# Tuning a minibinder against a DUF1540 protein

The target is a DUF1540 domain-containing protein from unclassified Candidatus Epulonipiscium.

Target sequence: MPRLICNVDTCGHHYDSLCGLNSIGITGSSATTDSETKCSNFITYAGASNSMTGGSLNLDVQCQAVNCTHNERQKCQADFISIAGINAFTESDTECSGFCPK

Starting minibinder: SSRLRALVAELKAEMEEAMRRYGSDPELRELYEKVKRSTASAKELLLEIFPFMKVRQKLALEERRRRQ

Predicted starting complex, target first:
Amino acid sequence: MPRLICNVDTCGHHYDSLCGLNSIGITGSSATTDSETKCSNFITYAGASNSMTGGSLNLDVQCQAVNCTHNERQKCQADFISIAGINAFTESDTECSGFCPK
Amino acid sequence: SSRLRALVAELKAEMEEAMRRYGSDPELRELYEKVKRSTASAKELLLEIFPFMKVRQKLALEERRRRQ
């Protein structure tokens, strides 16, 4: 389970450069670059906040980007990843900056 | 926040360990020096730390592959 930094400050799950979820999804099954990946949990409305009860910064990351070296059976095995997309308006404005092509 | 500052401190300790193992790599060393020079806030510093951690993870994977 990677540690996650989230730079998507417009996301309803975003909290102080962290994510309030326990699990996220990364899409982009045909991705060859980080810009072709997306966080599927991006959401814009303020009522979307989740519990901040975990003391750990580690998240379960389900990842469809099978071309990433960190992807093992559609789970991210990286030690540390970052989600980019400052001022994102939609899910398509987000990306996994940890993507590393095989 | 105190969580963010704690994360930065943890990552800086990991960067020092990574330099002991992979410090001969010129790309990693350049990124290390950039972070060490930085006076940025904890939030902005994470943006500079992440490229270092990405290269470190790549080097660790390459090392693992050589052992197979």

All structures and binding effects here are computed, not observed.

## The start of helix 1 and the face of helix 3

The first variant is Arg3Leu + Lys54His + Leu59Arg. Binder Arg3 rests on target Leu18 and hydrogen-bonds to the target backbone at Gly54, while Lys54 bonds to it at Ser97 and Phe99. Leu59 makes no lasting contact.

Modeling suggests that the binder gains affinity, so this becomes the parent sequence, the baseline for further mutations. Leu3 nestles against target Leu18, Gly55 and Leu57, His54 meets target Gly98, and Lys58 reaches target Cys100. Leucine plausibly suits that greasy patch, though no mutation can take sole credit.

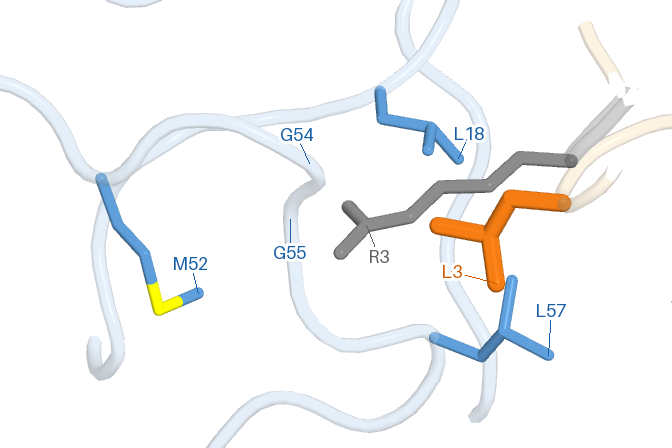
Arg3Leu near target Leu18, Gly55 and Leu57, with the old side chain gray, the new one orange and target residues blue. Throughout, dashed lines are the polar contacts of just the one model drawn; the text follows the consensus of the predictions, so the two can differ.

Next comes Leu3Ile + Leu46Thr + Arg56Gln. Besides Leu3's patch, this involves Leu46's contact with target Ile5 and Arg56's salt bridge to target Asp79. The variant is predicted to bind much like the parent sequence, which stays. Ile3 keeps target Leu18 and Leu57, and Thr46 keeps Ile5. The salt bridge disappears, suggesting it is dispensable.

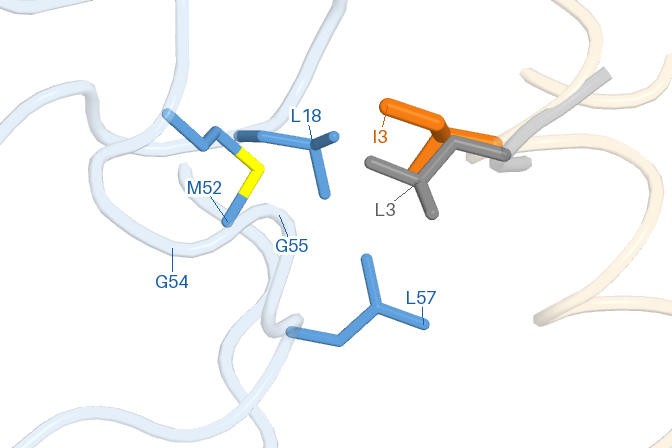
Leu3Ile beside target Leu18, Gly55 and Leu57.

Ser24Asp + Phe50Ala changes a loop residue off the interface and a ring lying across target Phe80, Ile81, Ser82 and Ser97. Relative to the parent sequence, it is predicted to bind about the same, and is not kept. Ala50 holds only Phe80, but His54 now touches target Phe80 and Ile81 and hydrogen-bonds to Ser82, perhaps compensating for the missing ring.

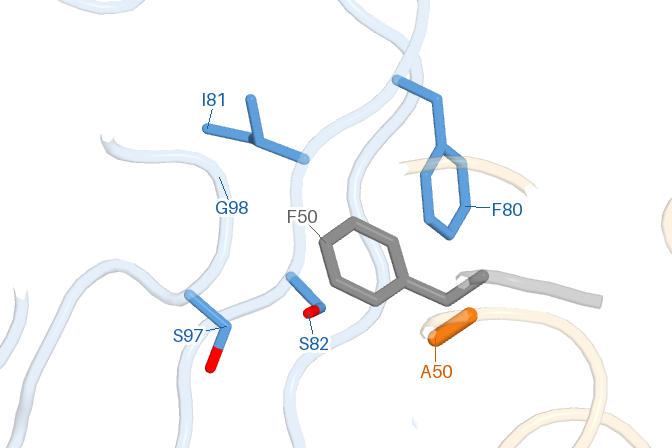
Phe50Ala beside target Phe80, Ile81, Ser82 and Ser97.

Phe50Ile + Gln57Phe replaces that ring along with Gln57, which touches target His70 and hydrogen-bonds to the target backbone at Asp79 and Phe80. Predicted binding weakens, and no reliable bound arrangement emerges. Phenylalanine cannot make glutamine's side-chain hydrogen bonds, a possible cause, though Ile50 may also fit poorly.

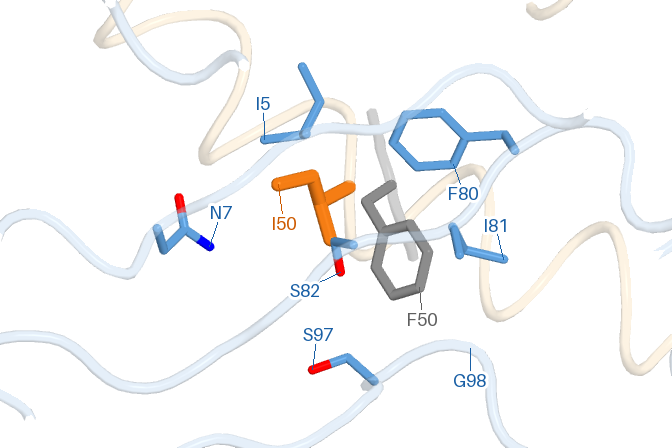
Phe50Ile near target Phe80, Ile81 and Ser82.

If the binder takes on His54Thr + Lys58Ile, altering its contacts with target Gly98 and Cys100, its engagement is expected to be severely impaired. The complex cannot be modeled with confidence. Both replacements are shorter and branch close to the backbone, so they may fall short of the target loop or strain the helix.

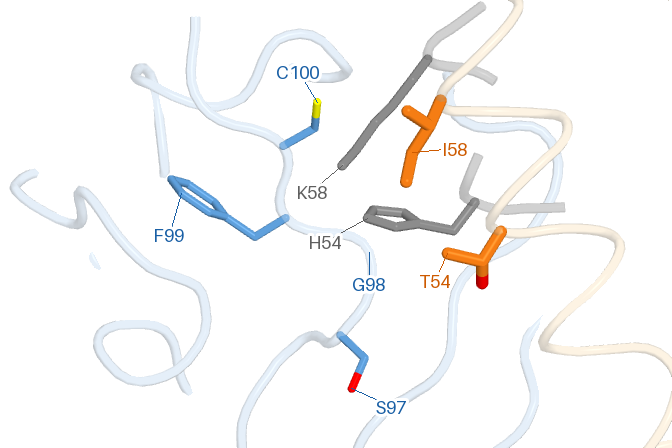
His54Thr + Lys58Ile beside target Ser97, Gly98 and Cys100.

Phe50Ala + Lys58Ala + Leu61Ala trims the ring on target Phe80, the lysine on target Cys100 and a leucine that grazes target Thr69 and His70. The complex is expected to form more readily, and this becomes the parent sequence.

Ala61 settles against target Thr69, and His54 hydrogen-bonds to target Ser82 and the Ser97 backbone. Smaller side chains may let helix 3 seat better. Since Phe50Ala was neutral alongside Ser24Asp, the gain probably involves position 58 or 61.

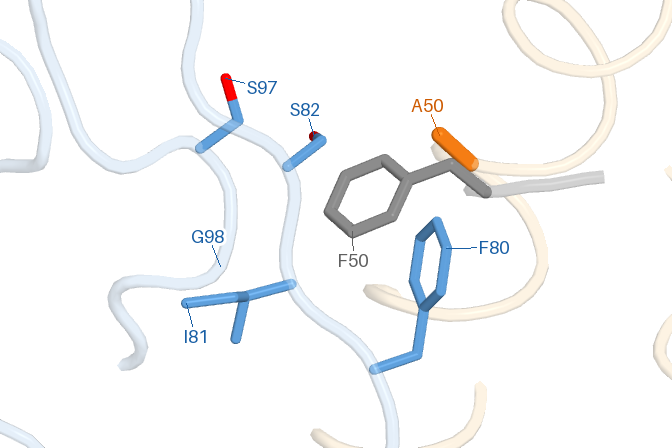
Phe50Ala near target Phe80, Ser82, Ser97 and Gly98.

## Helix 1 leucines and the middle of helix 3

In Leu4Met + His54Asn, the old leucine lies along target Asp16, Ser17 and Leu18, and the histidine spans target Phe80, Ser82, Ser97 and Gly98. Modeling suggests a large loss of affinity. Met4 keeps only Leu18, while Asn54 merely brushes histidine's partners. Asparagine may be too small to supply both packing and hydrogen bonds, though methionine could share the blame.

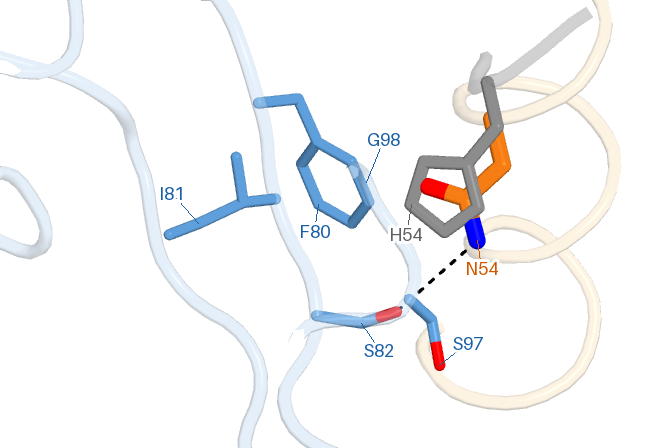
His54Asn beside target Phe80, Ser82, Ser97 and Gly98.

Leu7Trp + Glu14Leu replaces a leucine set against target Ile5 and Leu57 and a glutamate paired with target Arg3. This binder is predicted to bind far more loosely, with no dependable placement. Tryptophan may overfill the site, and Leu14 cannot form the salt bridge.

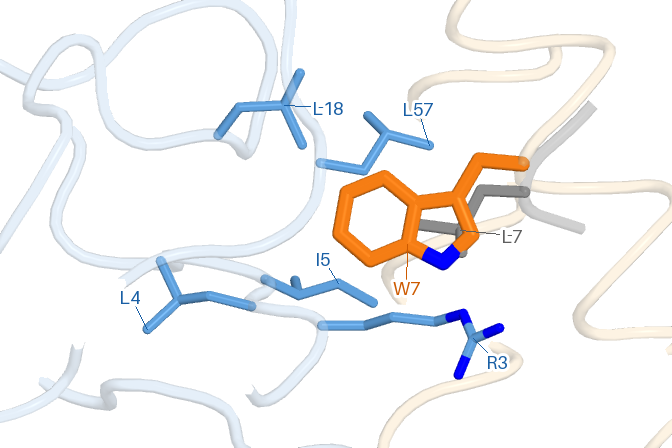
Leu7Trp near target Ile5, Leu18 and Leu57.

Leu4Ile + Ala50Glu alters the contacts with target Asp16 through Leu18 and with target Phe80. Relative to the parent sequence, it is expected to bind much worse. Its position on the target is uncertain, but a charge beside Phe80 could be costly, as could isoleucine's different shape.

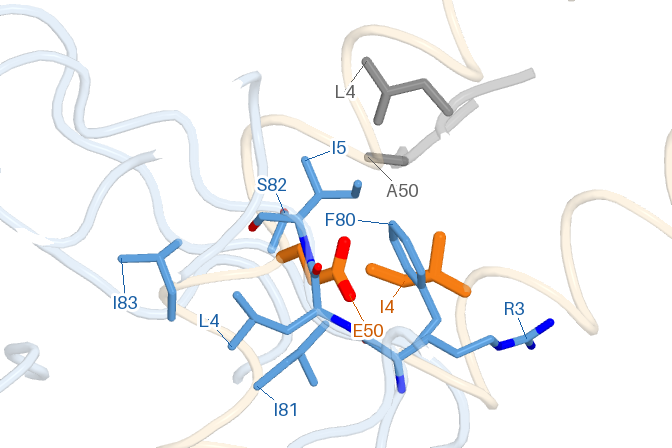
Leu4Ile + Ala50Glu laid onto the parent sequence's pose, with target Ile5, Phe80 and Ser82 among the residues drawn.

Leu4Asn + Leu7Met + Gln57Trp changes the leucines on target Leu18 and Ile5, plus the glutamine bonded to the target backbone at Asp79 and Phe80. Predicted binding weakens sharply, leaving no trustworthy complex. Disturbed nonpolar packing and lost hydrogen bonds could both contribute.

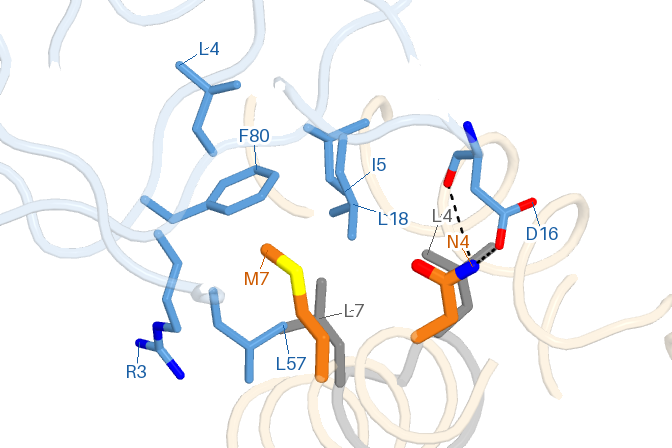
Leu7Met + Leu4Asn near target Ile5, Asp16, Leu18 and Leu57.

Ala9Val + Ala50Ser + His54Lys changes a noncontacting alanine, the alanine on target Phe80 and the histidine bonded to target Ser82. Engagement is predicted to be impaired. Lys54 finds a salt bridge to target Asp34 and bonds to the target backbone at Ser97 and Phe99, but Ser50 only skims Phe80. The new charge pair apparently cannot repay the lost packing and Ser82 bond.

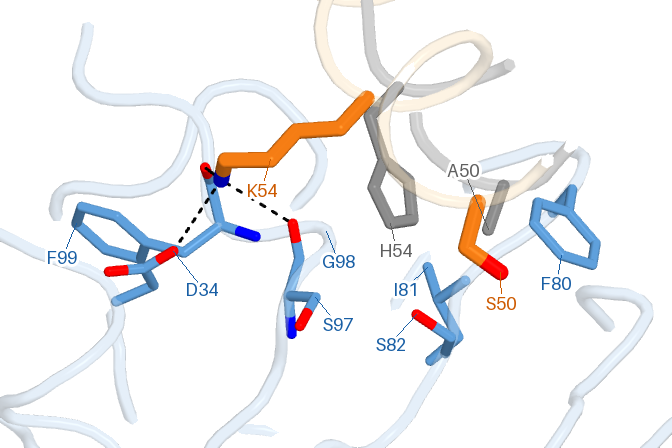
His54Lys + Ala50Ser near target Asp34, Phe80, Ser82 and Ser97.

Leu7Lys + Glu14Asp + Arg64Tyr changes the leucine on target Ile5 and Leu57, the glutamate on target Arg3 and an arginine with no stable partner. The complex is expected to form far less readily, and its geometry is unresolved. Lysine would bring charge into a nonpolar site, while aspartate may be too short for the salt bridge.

==*==

Check each line of the listing for "leucines", and copy the ones that hold it.

## Helix 1 leucines and the middle of helix 3
Leu4Asn + Leu7Met + Gln57Trp changes the leucines on target Leu18 and Ile5, plus the glutamine bonded to the target backbone at Asp79 and Phe80. Predicted binding weakens sharply, leaving no trustworthy complex. Disturbed nonpolar packing and lost hydrogen bonds could both contribute.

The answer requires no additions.